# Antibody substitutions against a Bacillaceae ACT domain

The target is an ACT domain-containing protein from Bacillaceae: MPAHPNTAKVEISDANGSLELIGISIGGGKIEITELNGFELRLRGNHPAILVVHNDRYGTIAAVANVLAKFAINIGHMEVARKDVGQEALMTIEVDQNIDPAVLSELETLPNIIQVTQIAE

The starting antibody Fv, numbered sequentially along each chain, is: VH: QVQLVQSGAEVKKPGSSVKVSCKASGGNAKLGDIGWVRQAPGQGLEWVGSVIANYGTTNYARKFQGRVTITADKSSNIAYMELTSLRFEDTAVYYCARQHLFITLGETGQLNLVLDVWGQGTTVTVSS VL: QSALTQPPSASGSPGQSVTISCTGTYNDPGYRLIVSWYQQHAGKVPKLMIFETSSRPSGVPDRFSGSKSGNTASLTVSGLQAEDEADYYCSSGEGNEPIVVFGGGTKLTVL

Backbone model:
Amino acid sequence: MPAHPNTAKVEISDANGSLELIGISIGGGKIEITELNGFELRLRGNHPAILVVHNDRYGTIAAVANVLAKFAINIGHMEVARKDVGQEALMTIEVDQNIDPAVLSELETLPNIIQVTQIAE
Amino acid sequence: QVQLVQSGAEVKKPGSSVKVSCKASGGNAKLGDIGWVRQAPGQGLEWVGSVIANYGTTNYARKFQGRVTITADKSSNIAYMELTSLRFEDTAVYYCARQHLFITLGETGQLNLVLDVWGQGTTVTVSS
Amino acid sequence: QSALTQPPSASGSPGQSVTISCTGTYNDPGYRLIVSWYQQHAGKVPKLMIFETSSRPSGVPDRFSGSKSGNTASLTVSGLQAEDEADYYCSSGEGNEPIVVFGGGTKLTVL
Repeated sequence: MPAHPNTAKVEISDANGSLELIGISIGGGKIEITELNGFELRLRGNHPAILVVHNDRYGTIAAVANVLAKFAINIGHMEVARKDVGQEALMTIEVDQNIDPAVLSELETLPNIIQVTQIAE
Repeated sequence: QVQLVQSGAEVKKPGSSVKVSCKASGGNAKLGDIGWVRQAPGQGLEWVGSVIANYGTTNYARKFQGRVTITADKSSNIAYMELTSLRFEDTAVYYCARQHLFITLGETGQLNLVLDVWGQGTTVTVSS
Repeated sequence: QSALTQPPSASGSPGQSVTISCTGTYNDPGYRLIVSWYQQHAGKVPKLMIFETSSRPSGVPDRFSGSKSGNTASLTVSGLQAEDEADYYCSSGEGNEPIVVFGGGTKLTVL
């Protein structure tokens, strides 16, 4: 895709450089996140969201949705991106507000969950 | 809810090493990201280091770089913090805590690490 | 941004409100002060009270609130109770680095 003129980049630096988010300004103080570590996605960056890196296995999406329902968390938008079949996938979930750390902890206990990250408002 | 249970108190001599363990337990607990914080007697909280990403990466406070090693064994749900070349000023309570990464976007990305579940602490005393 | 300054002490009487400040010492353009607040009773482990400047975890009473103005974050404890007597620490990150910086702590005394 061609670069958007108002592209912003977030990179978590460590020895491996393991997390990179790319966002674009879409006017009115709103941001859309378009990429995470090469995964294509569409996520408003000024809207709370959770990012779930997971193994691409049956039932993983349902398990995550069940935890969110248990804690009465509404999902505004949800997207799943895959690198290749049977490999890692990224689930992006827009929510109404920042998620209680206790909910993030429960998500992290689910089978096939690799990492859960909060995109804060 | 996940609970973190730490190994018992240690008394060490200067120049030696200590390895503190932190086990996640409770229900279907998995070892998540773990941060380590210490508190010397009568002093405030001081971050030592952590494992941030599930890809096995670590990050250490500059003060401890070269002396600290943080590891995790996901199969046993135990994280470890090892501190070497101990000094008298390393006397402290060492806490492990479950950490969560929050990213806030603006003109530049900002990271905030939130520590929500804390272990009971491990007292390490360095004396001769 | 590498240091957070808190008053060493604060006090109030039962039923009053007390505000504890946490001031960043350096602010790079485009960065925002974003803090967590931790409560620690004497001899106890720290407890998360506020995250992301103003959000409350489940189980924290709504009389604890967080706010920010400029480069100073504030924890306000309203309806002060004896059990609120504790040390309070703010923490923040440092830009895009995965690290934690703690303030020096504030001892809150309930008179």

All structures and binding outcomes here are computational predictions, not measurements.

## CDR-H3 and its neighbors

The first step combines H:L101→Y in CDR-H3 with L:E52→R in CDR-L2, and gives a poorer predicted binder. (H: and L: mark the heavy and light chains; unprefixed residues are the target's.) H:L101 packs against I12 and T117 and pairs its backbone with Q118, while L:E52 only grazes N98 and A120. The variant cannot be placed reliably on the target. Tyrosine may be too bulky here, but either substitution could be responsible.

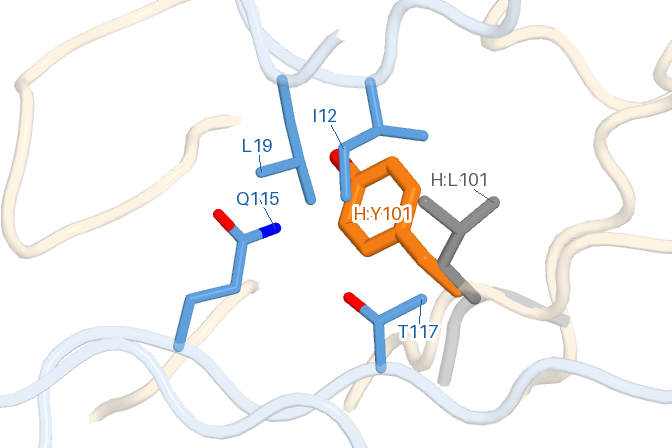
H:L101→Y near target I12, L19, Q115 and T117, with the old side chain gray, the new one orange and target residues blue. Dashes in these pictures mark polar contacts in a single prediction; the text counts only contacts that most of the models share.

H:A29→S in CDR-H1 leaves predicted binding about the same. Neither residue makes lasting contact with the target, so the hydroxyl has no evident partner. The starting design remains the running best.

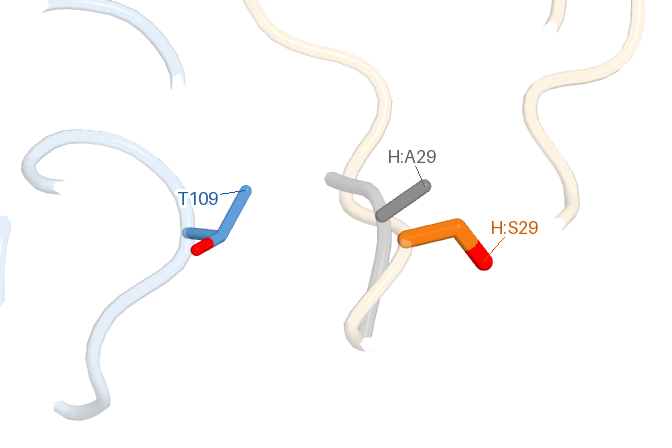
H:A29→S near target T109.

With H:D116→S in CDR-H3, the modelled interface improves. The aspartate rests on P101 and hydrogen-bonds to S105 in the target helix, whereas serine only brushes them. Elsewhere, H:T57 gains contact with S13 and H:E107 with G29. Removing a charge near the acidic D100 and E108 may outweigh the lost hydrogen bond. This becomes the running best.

■ ■ ■ ■ ■ ■ ■

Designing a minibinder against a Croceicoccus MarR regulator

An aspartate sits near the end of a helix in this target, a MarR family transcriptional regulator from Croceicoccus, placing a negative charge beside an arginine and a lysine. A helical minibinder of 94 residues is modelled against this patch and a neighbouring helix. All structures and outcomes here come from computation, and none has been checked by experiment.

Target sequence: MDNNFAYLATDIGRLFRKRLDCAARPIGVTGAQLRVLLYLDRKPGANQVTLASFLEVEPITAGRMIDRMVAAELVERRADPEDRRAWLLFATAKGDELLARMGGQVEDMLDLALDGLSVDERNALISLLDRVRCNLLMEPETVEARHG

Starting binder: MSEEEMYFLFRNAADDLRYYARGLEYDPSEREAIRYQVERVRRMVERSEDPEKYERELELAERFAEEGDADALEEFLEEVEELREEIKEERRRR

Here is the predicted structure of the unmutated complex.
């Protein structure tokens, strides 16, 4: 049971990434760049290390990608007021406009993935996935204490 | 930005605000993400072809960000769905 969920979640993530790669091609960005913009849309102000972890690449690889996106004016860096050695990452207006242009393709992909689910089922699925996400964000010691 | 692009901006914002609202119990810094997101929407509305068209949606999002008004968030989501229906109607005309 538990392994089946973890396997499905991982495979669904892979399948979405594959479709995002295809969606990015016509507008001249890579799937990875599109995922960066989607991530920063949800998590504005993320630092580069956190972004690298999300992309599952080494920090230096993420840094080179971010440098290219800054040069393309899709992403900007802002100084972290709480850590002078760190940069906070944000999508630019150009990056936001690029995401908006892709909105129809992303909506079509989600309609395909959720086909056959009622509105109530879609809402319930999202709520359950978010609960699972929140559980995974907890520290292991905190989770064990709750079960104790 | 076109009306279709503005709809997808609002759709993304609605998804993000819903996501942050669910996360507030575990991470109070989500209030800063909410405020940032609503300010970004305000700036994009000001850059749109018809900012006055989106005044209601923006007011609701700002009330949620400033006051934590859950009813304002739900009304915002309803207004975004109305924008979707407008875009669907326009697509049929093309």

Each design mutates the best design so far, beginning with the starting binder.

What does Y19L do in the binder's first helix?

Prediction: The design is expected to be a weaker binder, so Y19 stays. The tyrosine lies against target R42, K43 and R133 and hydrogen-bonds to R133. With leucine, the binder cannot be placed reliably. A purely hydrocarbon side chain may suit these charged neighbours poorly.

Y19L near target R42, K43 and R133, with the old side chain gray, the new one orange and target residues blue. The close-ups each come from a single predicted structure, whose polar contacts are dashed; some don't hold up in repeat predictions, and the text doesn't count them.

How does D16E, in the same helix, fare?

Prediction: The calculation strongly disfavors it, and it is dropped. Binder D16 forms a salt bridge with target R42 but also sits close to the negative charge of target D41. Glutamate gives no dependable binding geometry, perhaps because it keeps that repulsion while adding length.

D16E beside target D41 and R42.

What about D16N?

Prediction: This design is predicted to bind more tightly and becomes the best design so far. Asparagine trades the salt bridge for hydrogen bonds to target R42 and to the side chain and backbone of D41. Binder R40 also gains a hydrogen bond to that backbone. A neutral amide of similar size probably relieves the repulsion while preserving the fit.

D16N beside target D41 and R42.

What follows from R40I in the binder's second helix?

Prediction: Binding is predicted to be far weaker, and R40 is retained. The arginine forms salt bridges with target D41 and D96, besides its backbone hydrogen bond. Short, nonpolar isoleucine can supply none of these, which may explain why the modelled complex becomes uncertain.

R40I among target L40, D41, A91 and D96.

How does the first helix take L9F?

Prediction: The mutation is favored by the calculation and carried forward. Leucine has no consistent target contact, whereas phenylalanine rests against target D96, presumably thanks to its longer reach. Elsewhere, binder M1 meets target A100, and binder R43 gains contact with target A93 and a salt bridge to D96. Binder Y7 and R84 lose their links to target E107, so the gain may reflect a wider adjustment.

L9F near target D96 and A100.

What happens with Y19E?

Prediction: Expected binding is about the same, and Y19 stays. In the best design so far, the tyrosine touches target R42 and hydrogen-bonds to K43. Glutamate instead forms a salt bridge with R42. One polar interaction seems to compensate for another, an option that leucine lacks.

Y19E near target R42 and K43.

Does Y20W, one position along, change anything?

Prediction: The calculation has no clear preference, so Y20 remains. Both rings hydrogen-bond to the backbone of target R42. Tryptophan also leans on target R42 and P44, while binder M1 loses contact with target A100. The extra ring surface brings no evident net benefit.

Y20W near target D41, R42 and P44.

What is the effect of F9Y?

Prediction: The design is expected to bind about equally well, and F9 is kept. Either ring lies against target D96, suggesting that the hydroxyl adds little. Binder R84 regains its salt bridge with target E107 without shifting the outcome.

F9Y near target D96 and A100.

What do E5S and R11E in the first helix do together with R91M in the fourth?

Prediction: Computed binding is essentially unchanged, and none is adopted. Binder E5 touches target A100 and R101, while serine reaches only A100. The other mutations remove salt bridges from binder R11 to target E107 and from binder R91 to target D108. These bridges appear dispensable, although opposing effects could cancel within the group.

■ ■ ■ ■ ■ ■ ■

◆ **TRY IT**: Look above for the line with "Prediction: Expected binding"; retype exactly that line, every line after it up to the line with "Prediction: Computed binding", and that line too, nothing else.

◆ **EXPECTED ANSWER**:
Prediction: Expected binding is about the same, and Y19 stays. In the best design so far, the tyrosine touches target R42 and hydrogen-bonds to K43. Glutamate instead forms a salt bridge with R42. One polar interaction seems to compensate for another, an option that leucine lacks.

Y19E near target R42 and K43.

Does Y20W, one position along, change anything?

Prediction: The calculation has no clear preference, so Y20 remains. Both rings hydrogen-bond to the backbone of target R42. Tryptophan also leans on target R42 and P44, while binder M1 loses contact with target A100. The extra ring surface brings no evident net benefit.

Y20W near target D41, R42 and P44.

What is the effect of F9Y?

Prediction: The design is expected to bind about equally well, and F9 is kept. Either ring lies against target D96, suggesting that the hydroxyl adds little. Binder R84 regains its salt bridge with target E107 without shifting the outcome.

F9Y near target D96 and A100.

What do E5S and R11E in the first helix do together with R91M in the fourth?

Prediction: Computed binding is essentially unchanged, and none is adopted. Binder E5 touches target A100 and R101, while serine reaches only A100. The other mutations remove salt bridges from binder R11 to target E107 and from binder R91 to target D108. These bridges appear dispensable, although opposing effects could cancel within the group.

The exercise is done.